During Kennedy’s 2025 confirmation hearings, he told senators under oath: “I support vaccines. I support the childhood schedule.” Sen. Bill Cassidy, a Republican physician from Louisiana, voted to confirm Kennedy explicitly on those pledges.

Every pledge has been broken.

The lone Republican who voted against him — Sen. Mitch McConnell of Kentucky, a polio survivor — warned his colleagues. They did not listen. Trust in the CDC has since plummeted from 66% to 54%. Confidence in MMR vaccine school requirements among Republicans has fallen 27 points in just six years.

These are not poll numbers. They are harbingers of future outbreaks, future hospitalizations, future deaths.

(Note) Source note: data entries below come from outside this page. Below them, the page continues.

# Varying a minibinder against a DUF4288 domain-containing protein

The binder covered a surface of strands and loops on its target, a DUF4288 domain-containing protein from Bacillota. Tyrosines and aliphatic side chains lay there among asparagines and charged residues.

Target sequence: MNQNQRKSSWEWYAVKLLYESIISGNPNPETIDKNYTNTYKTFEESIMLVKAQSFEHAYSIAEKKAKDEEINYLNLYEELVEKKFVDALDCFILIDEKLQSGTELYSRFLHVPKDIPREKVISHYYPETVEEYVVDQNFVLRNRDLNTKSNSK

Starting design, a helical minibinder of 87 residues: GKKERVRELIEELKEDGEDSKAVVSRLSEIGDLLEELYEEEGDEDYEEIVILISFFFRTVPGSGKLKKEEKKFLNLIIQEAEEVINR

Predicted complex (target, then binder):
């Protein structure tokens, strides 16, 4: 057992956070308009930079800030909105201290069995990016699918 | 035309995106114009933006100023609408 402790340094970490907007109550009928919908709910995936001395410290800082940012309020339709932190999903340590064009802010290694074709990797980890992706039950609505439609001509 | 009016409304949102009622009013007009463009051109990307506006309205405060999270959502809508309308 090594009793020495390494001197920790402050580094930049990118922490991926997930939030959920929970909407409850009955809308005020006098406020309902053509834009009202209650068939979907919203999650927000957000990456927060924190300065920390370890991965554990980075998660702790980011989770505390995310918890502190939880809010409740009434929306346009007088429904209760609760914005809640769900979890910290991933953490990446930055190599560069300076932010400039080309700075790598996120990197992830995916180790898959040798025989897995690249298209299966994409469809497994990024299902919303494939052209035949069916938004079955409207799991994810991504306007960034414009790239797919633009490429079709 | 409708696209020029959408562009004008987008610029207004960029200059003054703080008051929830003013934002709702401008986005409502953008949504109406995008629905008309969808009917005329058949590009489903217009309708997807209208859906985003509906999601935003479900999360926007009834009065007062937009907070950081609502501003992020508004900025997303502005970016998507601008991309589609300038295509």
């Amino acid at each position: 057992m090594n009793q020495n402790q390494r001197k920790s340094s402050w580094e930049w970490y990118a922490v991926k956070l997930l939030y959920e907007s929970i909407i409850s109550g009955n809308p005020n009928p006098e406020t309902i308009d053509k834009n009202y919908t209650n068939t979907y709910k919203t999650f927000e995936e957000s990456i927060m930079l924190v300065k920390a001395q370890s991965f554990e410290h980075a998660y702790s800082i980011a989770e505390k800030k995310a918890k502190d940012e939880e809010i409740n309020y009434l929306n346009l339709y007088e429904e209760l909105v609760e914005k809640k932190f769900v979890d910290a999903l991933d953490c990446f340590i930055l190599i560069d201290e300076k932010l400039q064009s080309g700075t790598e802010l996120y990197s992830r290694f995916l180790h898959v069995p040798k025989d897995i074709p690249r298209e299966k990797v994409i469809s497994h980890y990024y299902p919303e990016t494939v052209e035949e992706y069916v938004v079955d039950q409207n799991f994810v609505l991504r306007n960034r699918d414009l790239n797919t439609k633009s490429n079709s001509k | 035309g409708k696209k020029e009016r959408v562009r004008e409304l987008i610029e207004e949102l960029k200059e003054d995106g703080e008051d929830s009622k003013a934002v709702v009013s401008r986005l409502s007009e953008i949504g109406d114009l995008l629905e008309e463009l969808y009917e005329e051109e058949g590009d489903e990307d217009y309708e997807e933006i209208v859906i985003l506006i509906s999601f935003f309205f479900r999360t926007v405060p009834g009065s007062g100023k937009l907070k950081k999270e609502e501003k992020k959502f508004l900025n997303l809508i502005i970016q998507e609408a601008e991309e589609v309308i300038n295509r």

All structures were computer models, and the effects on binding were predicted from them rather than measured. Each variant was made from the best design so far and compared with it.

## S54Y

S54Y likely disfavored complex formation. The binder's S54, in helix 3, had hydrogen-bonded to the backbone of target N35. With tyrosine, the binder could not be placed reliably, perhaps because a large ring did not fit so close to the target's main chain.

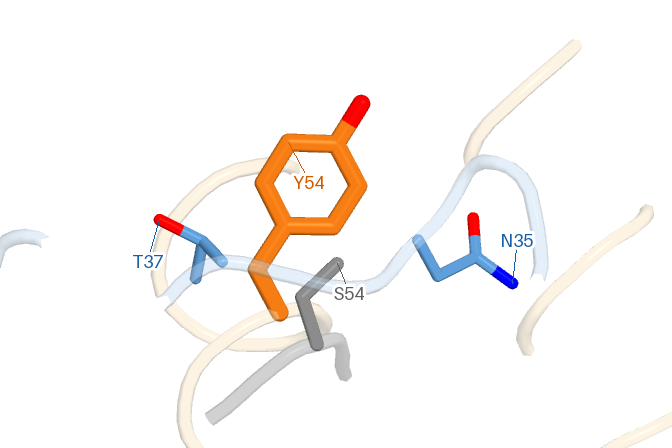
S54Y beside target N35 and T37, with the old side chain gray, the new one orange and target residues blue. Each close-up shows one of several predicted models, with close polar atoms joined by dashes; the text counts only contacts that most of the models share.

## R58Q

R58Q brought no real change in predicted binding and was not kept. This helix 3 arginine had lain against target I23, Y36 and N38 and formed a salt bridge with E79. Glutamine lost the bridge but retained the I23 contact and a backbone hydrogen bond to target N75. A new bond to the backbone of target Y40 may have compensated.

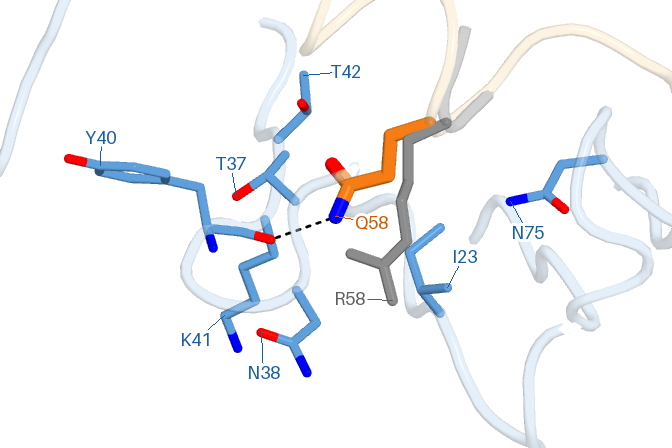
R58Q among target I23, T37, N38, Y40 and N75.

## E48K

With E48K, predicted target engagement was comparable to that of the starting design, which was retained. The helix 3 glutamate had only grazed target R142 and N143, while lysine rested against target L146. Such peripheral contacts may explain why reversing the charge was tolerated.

I’ve seen this before. I was an intern at UCLA in the early 1980s when the first cases of what we would come to call AIDS appeared on our wards — young men dying of infections we had never seen in previously healthy patients. I watched an institution and a government fail to respond with the urgency a nascent epidemic demanded, and I watched people die because of that failure. The lesson was not subtle: When public health leadership falters, when ideology supplants science, when the people in charge decide that politics matters more than medicine, people die. Not in the abstract. In beds. In hospitals.

I am watching it happen again. The United States is poised to lose its measles elimination status — an achievement that took decades to build. Kennedy’s newly appointed CDC deputy Ralph Abraham responded to this prospect by calling it “just the cost of doing business.” Three people died of measles in this country last year. The cost of doing business.

So, when I see the secretary of Health and Human Services drinking whole milk in a pool with Kid Rock, I do not see comedy; nor should the response be memes or sarcasm. I see a man who bears direct responsibility for the resurgence of vaccine-preventable disease in the most medically advanced nation on Earth, performing a grotesque pantomime of wellness while children get sick. That is not a joke. It is a scandal. And it is long past time we treated it as one.

Robert B. Shpiner is a clinical professor of medicine at UCLA David Geffen School of Medicine, with over 40 years of ICU experience at Ronald Reagan UCLA Medical Center. He wrote this column for the Los Angeles Times.